Britain had an abolitionist movement on a far greater scale than any of the other major European slaveholding powers, even while Britain had become the world’s premier slave trader?
Two centuries later, there was widespread revulsion towards and organisation against apartheid by ‘radical’ groups in Britain, even as British government, British corporations and banks actively supported it?
(Though the British struggle against apartheid in Britain was not without its own racial tensions, ironically.2)
THE YIN YANG OF UNION
Britain has two competing traditions – one rooted in ideas of freedom, equality and democracy, and another that sees these words as mere rhetoric to be trotted out at will and violated whenever it serves the Machiavellian purposes of power preservation.

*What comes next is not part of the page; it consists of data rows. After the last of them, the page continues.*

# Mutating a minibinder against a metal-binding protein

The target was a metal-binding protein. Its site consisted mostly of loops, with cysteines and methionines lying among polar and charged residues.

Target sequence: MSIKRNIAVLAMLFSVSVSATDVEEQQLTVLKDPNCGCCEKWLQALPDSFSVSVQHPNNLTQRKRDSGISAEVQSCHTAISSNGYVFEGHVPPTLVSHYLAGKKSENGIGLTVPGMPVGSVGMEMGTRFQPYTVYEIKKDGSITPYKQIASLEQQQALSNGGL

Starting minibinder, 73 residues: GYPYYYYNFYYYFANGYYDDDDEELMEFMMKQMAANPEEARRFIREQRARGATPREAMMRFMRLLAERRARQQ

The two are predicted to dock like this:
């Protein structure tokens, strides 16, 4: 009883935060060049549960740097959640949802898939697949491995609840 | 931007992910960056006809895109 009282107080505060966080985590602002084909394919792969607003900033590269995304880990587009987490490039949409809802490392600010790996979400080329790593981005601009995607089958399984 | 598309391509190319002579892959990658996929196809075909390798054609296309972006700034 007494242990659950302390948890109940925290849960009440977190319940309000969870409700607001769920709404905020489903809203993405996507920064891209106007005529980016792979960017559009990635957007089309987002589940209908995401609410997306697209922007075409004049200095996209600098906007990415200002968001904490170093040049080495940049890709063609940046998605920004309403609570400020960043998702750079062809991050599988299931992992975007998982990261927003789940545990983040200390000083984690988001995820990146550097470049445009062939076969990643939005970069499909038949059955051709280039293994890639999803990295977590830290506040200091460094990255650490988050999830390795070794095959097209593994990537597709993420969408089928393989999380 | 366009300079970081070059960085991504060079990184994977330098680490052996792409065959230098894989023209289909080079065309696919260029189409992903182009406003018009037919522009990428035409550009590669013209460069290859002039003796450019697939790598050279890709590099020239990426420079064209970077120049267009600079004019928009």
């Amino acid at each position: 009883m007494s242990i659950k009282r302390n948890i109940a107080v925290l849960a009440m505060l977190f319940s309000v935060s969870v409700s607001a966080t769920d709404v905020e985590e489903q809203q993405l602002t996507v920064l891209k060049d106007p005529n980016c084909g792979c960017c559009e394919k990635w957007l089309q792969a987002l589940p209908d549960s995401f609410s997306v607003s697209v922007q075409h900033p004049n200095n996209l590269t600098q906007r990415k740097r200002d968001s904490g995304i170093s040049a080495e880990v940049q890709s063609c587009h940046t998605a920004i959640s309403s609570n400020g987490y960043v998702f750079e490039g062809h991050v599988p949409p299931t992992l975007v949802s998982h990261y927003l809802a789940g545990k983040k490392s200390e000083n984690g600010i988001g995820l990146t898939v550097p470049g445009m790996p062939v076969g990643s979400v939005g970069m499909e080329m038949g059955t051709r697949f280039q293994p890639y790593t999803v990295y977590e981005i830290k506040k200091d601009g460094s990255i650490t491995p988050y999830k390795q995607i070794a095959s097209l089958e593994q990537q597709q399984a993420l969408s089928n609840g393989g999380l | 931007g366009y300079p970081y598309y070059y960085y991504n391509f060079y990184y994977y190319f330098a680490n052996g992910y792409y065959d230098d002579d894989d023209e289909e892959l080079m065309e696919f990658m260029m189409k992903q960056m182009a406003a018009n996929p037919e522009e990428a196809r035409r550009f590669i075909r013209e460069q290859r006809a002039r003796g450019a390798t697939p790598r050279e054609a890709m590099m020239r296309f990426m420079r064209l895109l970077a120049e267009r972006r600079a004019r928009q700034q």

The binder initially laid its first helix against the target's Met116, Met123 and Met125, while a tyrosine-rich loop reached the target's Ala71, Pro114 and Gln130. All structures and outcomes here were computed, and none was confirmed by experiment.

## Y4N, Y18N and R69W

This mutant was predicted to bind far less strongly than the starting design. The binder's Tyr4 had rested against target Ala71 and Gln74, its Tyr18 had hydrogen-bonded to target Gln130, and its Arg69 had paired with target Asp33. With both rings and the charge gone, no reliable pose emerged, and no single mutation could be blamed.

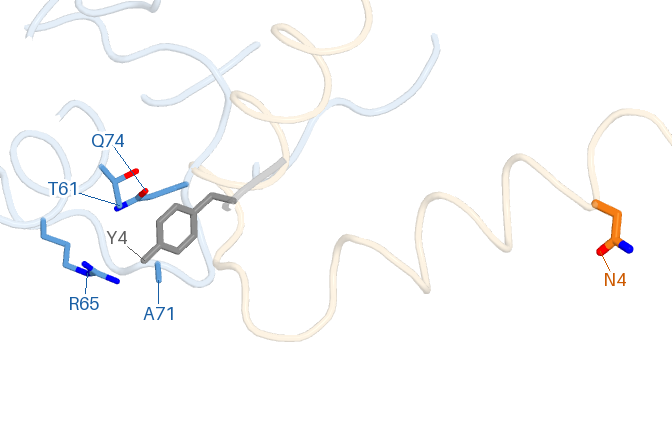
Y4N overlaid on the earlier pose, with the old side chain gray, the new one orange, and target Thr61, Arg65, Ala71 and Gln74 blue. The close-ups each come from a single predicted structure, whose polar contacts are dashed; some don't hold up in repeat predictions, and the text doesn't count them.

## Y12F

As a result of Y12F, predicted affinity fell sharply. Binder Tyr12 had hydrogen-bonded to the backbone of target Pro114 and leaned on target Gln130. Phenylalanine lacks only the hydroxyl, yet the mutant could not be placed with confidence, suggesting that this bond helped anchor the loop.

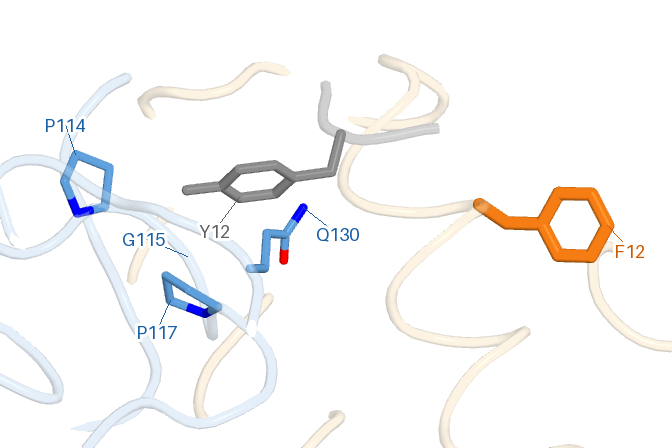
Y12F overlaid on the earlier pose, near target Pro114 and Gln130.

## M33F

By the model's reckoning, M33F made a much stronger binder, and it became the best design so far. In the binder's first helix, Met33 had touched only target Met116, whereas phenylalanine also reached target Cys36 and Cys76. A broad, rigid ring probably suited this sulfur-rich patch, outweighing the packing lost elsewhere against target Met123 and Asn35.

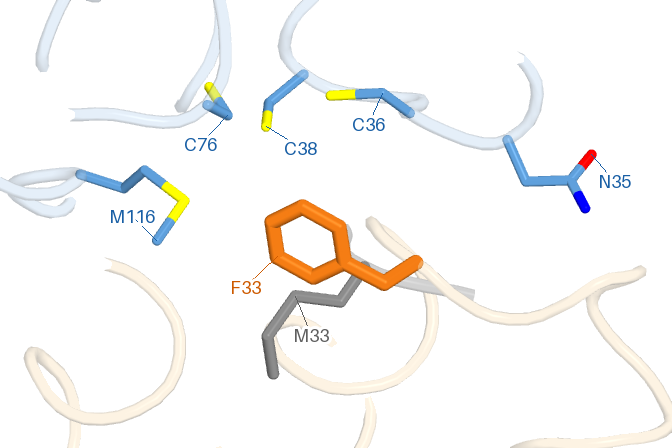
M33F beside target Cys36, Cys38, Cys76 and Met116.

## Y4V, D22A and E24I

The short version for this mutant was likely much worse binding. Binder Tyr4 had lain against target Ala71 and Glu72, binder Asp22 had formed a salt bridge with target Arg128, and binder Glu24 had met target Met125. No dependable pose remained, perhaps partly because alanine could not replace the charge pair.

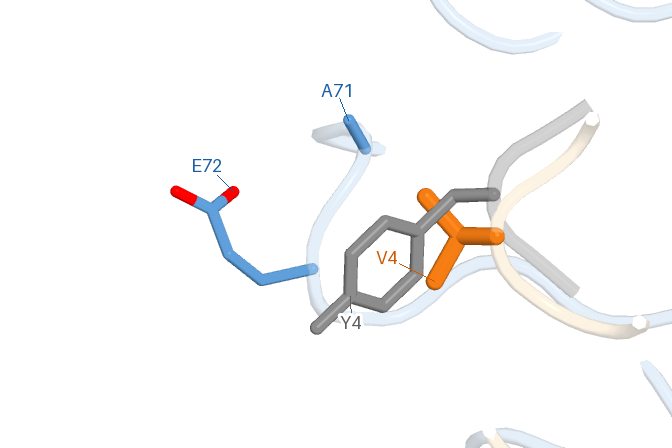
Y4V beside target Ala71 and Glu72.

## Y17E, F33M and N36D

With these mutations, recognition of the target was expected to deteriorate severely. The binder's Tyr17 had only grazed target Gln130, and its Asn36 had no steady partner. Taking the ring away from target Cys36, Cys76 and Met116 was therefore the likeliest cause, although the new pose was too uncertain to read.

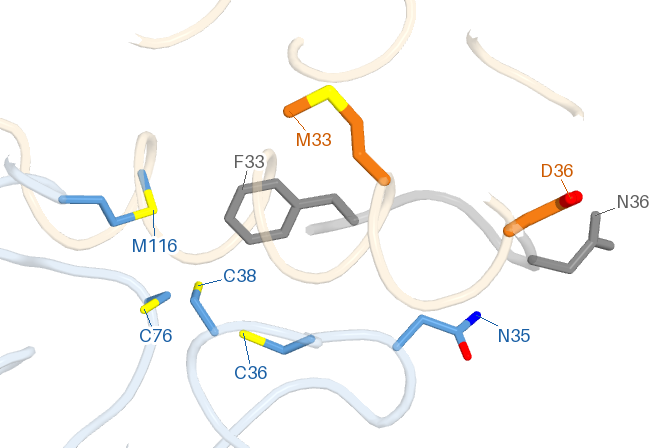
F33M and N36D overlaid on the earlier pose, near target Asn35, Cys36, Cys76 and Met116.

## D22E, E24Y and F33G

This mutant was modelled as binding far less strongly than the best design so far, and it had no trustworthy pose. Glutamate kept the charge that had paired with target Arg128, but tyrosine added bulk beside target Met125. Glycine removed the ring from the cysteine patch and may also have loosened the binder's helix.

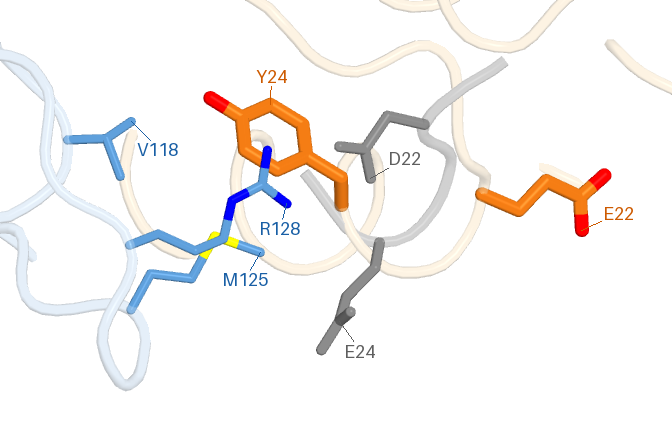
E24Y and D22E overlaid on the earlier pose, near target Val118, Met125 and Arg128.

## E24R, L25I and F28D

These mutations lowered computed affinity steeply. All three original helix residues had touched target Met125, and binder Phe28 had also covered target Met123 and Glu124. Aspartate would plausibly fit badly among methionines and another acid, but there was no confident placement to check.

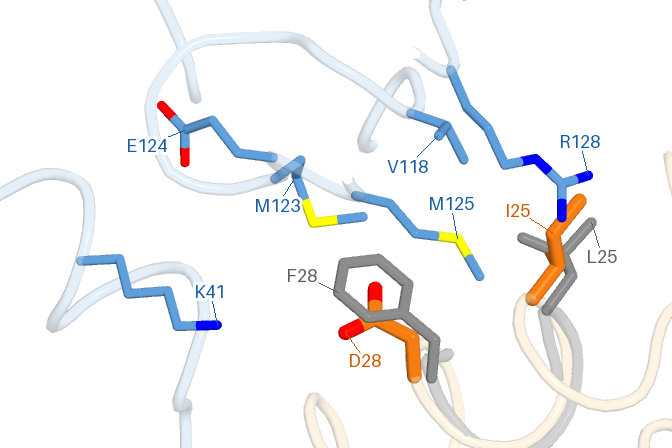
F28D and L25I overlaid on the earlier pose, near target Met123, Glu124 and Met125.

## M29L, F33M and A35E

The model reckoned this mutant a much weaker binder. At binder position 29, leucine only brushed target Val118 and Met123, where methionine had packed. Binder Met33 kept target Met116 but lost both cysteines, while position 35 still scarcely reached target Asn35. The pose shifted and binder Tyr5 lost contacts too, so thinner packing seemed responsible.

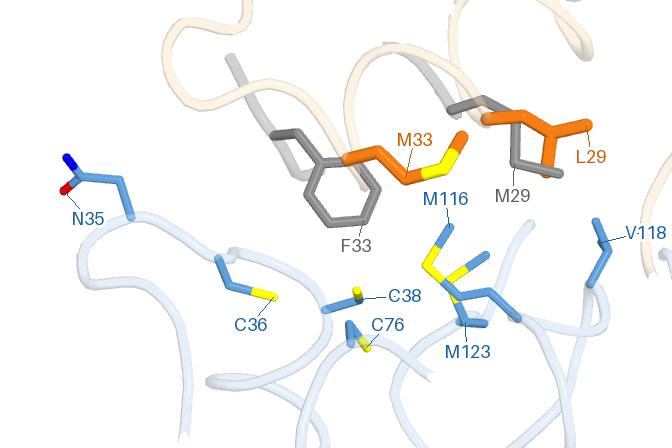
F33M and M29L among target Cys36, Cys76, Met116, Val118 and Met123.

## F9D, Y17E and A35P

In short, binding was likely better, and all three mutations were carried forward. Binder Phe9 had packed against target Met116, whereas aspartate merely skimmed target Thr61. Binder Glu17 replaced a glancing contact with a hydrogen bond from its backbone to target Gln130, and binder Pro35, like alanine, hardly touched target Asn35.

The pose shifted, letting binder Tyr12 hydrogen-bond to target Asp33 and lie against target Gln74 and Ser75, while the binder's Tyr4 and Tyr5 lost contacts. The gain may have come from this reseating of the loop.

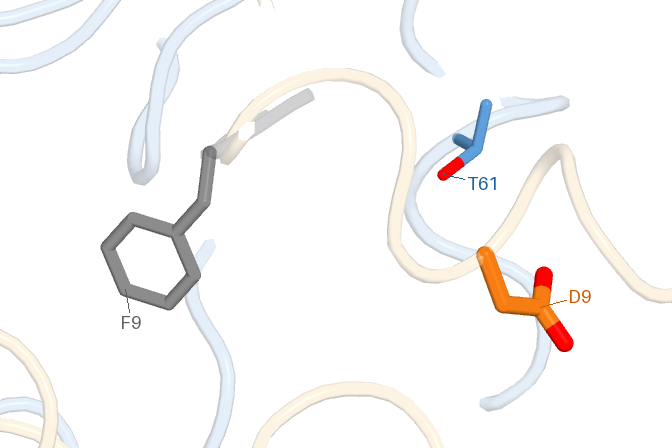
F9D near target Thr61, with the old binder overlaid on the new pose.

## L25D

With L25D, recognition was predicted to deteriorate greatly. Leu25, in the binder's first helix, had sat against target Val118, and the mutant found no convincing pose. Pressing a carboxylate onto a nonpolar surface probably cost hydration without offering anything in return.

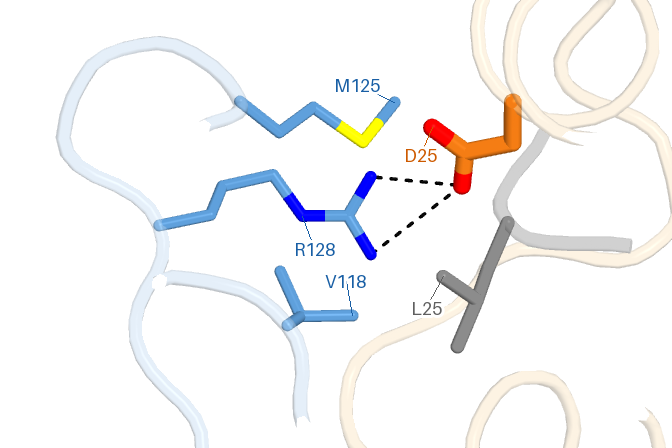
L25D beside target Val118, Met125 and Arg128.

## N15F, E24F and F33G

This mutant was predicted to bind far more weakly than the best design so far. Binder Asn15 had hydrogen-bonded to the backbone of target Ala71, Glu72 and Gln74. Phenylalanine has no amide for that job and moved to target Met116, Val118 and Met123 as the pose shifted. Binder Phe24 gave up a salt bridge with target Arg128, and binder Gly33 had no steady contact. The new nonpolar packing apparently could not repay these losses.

This is how the UK can have the largest of the demonstrations against the invasion of Iraq and yet still have a government that entirely ignored its population on an issue with such globe-shifting implications.Severe class inequalities persist, and while it’s probably unrealistic to expect a society with which everyone can be satisfied, by European standards the British class system is still particularly pernicious. It’s not that racism has disappeared from the UK since the 1980s, but without a doubt the resistance of black and Asian communities during the decade of my birth produced very significant reforms that have changed the way my generation experiences and understands ‘race’. The gollywogs and banana skins are no longer a daily feature of black life here and neither is the Special Patrol Group, the notoriously abusive policing unit that gave almost all of the older men in my life a bloody good hiding, more than once. Though police brutality of course continues, few would deny things are far better in this respect than thirty years ago, for now at least.
The physical battles fought by our parents’ generation have meant that ‘nigger hunting’ and ‘Paki bashing’ are far less common than they once were too. My father’s and uncles’ bodies are tattooed with scars from fighting the National Front (NF), Teddy Boys and Skinheads; mine is not. We should not underestimate the newly emboldened bigots, though, and racist violence seems to be on the rise again.
This is partly because, despite much seeming and some very real progress, public discourse about racism is still as childish and supine as it ever was. Where we do discuss race in public, we have been trained to see racism – if we see it at all – as an issue of interpersonal morality. Good people are not racist, only bad people are. This neat binary is a great way of avoiding any real discussion at all. But without the structural violence of unequal treatment before the law and in education, and a history of racial exploitation by states, simple acts of personal prejudice would have significantly less meaning. In short, we are trained to recognise the kinds of racism that tend to be engaged in by poorer people. Thus even the most pro-empire of historians would probably admit that some football hooligan calling a Premier League player a ‘black cunt’ is a bad thing, even while they spend their entire academic careers explaining away, downplaying and essentially cheering for the mass-murdering white-supremacist piracy of the British Empire, which starved millions to death in India, enslaved and tortured millions more in countless locations and often used its power to crush, not enhance, popular democracy and economic development in its non-white colonies, especially when doing so suited larger aims. Poor people racism, bad, rich people racism, good.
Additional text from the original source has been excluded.